## Work request
Write out again, word for word, the lines below from the line that holds "G53S beside target E148." through the line that holds "Y102D laid onto", omitting pictures.
*** Opening of Extracted material ***
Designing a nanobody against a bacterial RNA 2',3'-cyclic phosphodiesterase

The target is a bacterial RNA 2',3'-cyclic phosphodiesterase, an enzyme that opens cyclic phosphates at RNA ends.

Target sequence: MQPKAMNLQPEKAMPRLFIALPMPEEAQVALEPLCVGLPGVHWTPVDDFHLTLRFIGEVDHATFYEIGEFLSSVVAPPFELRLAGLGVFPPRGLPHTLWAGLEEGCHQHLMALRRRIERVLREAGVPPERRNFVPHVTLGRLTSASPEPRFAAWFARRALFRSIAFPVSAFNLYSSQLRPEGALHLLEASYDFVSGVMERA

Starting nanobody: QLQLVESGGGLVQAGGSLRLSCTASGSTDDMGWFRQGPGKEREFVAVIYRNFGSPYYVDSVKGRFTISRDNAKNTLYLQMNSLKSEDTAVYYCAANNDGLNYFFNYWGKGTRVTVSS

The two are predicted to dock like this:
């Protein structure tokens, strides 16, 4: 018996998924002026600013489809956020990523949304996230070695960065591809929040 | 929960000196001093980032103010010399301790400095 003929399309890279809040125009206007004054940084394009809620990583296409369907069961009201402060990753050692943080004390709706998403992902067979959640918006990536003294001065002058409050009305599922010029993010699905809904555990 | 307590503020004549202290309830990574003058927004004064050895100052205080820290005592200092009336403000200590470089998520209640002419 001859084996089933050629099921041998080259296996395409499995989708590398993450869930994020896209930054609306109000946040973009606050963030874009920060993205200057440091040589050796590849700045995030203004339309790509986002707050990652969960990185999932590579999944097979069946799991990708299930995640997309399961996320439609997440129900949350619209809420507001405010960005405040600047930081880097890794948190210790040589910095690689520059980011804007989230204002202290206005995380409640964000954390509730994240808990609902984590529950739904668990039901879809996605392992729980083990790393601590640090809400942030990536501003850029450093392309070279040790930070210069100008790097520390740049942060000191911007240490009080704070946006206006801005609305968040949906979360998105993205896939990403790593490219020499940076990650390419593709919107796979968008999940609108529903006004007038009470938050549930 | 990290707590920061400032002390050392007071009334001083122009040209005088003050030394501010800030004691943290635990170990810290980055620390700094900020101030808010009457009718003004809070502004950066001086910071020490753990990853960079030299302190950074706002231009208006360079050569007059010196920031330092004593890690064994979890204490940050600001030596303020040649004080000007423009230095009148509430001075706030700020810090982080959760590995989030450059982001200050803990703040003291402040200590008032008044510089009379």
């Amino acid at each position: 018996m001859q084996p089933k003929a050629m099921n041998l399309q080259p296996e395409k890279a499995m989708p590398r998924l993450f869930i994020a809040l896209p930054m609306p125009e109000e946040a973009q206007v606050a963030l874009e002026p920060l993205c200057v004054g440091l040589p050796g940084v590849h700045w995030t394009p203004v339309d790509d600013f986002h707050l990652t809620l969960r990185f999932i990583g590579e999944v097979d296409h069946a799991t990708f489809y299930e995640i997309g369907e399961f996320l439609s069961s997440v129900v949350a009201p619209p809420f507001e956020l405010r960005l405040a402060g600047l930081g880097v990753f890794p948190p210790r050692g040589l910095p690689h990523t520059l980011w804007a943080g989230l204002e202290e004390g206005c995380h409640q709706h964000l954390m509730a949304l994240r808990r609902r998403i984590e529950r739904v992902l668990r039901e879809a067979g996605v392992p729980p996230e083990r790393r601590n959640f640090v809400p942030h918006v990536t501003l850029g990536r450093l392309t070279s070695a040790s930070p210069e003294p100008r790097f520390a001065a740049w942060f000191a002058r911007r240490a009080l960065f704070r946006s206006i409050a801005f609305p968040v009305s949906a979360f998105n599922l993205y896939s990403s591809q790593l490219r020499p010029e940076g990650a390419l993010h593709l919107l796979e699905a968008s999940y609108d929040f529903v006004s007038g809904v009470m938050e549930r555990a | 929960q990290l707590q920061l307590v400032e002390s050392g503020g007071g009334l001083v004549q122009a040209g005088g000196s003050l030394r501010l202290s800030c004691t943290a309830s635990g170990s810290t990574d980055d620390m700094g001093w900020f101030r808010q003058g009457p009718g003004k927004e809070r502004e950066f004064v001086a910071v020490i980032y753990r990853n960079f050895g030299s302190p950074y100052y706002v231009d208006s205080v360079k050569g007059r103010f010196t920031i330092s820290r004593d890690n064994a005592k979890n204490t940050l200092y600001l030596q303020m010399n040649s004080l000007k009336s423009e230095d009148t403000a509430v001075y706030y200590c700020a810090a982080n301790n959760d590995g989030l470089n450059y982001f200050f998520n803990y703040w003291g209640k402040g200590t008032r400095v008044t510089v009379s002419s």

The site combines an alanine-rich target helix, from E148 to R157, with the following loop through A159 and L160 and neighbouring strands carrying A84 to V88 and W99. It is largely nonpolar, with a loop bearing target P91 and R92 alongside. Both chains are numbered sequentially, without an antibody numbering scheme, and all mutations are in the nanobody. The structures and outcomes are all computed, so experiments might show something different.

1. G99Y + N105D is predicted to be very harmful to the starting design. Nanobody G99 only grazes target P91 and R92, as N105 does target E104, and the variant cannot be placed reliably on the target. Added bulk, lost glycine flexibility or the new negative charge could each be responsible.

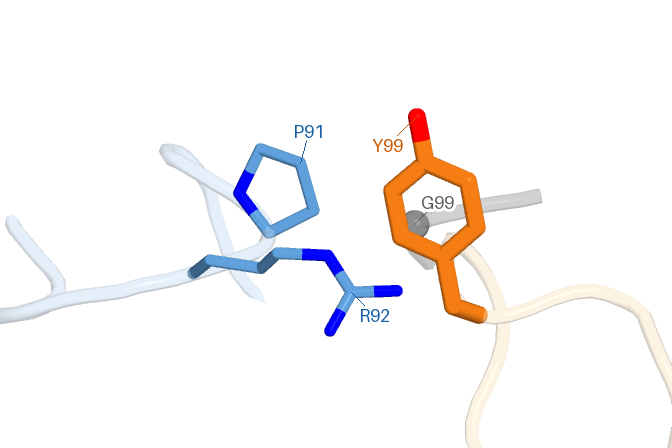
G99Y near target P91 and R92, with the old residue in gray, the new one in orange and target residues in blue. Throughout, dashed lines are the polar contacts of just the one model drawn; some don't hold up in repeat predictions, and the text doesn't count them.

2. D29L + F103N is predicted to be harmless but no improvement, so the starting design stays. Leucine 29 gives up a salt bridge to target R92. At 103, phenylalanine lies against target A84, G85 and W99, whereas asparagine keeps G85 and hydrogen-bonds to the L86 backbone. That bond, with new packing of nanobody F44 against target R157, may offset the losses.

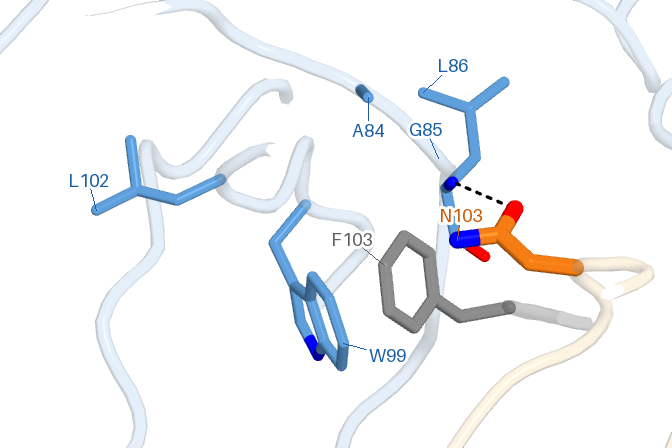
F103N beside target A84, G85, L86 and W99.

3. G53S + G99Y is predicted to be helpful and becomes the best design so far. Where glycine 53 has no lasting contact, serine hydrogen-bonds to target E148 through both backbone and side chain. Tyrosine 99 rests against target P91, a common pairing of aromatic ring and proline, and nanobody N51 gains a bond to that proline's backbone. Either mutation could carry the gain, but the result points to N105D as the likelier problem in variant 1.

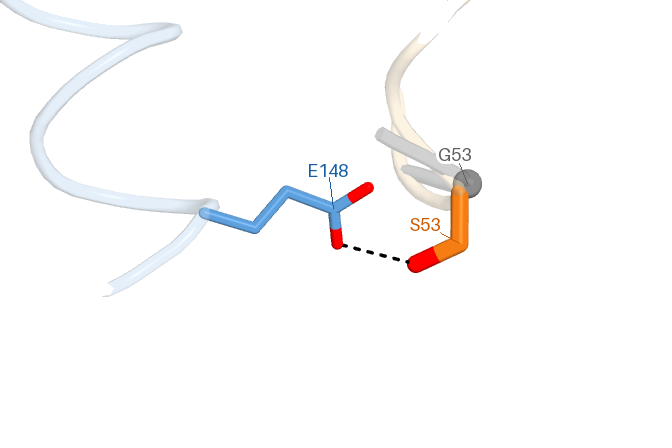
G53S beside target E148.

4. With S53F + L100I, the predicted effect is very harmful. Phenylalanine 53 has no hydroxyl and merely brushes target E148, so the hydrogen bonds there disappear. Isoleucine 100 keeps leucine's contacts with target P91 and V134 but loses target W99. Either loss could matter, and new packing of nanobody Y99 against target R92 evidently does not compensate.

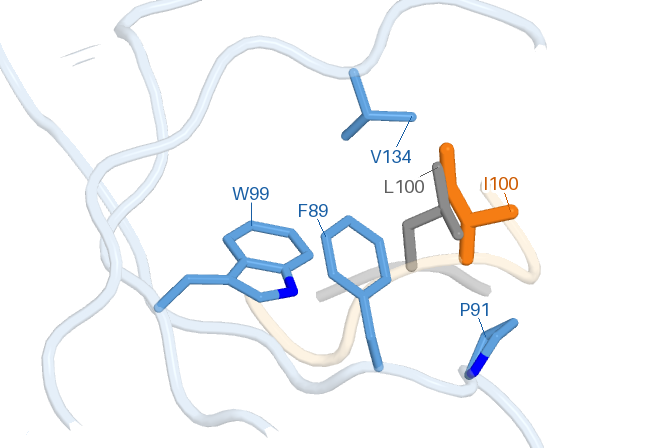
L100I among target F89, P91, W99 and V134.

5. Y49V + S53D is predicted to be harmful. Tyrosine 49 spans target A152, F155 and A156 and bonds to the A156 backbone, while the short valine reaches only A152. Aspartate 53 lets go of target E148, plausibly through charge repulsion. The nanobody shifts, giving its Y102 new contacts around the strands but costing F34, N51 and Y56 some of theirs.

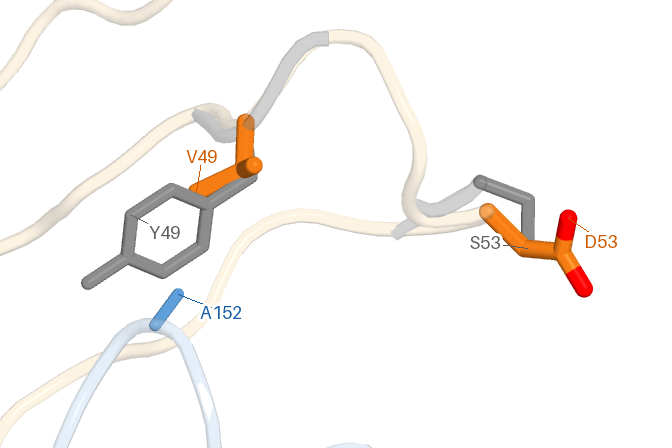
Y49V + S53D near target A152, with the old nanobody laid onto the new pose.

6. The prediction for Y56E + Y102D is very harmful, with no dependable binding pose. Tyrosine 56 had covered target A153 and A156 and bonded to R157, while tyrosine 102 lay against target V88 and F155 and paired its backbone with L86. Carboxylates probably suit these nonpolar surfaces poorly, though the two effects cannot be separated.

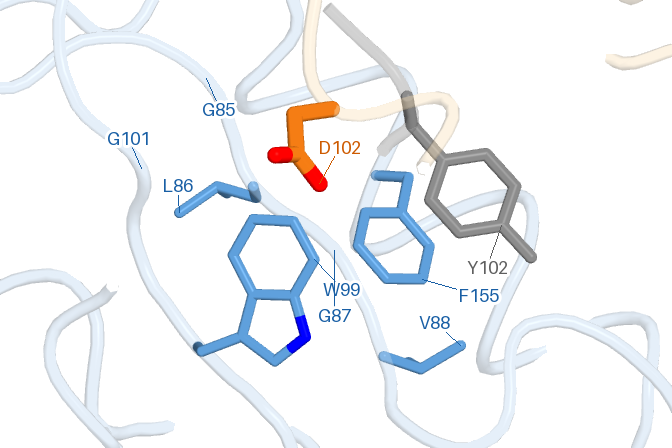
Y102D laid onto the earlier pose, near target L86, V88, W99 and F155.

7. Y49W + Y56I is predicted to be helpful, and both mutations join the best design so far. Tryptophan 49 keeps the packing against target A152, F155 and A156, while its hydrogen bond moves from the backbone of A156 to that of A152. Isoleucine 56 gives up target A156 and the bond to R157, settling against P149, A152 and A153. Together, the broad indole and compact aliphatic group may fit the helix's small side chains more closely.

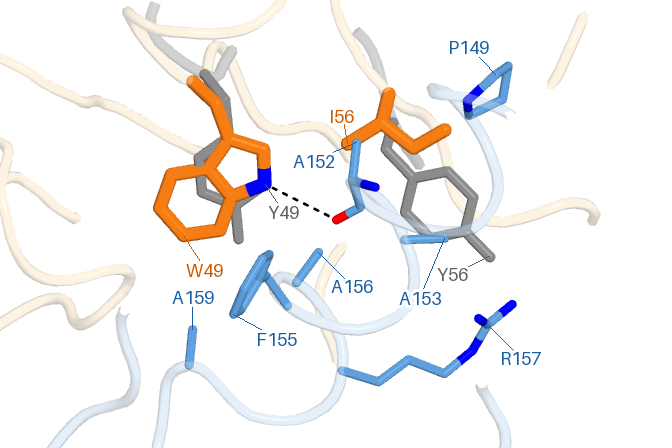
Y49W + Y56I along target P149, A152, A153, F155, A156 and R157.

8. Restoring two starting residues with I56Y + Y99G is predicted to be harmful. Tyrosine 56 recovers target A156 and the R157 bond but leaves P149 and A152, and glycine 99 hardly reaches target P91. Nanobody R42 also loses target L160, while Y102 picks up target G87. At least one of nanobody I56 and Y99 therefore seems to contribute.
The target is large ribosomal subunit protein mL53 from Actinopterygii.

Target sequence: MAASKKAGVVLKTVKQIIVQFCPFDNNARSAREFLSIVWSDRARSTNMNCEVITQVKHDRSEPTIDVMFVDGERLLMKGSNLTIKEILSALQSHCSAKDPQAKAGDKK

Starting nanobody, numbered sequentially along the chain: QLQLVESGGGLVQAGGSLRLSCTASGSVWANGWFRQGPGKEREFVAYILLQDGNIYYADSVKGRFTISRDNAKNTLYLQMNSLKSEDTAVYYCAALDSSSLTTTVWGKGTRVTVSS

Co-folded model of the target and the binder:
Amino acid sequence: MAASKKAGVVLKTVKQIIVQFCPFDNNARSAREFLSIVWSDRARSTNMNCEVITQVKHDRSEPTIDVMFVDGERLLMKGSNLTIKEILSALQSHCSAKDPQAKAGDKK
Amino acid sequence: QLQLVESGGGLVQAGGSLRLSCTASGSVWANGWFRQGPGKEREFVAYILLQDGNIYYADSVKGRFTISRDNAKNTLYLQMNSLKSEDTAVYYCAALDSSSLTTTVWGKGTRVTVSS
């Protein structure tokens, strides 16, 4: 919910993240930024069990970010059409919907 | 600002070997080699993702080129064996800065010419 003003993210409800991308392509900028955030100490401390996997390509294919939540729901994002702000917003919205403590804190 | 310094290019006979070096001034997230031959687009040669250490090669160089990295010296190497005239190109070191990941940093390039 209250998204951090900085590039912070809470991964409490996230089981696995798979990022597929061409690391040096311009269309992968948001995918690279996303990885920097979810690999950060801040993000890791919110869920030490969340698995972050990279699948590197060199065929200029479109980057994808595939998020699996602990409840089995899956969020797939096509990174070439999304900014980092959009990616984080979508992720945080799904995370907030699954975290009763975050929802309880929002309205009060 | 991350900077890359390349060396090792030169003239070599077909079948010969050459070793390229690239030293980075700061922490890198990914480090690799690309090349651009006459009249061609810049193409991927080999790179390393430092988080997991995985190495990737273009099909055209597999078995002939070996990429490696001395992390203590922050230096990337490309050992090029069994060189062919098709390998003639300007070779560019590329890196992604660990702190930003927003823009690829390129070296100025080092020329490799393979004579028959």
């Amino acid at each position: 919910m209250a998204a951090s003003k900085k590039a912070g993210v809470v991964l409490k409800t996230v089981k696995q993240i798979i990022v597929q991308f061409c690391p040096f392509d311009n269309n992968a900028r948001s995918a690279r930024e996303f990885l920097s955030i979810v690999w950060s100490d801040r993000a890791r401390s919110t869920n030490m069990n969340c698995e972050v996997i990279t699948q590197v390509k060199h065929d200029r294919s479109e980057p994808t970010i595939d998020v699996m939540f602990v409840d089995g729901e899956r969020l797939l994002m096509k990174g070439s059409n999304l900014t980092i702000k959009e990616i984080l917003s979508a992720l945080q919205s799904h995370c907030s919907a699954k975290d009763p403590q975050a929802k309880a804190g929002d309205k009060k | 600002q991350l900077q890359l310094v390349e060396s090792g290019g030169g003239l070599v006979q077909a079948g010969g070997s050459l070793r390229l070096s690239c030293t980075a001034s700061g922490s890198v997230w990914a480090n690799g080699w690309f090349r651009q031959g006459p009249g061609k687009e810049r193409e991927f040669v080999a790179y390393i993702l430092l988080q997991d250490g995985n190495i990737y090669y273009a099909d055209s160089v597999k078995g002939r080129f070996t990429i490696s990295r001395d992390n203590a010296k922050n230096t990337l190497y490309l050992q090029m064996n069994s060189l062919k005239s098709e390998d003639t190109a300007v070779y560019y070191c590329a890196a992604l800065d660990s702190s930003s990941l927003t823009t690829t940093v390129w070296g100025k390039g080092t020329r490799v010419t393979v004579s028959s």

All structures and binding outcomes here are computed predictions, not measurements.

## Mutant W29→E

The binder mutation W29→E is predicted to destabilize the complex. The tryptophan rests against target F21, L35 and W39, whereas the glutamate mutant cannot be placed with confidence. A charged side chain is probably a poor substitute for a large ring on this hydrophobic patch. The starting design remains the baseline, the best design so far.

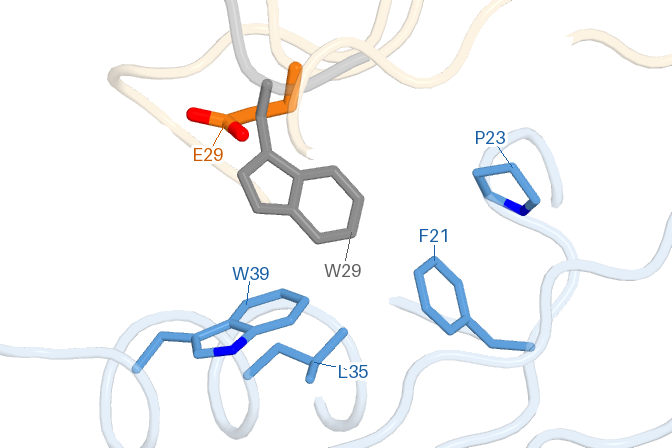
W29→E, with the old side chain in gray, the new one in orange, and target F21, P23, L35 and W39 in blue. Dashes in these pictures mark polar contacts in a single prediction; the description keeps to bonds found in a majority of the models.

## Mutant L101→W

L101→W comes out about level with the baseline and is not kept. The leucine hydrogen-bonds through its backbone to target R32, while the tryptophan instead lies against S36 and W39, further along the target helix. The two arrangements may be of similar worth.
*** Close of Extracted material ***
## Reply to the exercise
G53S beside target E148.

4. With S53F + L100I, the predicted effect is very harmful. Phenylalanine 53 has no hydroxyl and merely brushes target E148, so the hydrogen bonds there disappear. Isoleucine 100 keeps leucine's contacts with target P91 and V134 but loses target W99. Either loss could matter, and new packing of nanobody Y99 against target R92 evidently does not compensate.

L100I among target F89, P91, W99 and V134.

5. Y49V + S53D is predicted to be harmful. Tyrosine 49 spans target A152, F155 and A156 and bonds to the A156 backbone, while the short valine reaches only A152. Aspartate 53 lets go of target E148, plausibly through charge repulsion. The nanobody shifts, giving its Y102 new contacts around the strands but costing F34, N51 and Y56 some of theirs.

Y49V + S53D near target A152, with the old nanobody laid onto the new pose.

6. The prediction for Y56E + Y102D is very harmful, with no dependable binding pose. Tyrosine 56 had covered target A153 and A156 and bonded to R157, while tyrosine 102 lay against target V88 and F155 and paired its backbone with L86. Carboxylates probably suit these nonpolar surfaces poorly, though the two effects cannot be separated.

Y102D laid onto the earlier pose, near target L86, V88, W99 and F155.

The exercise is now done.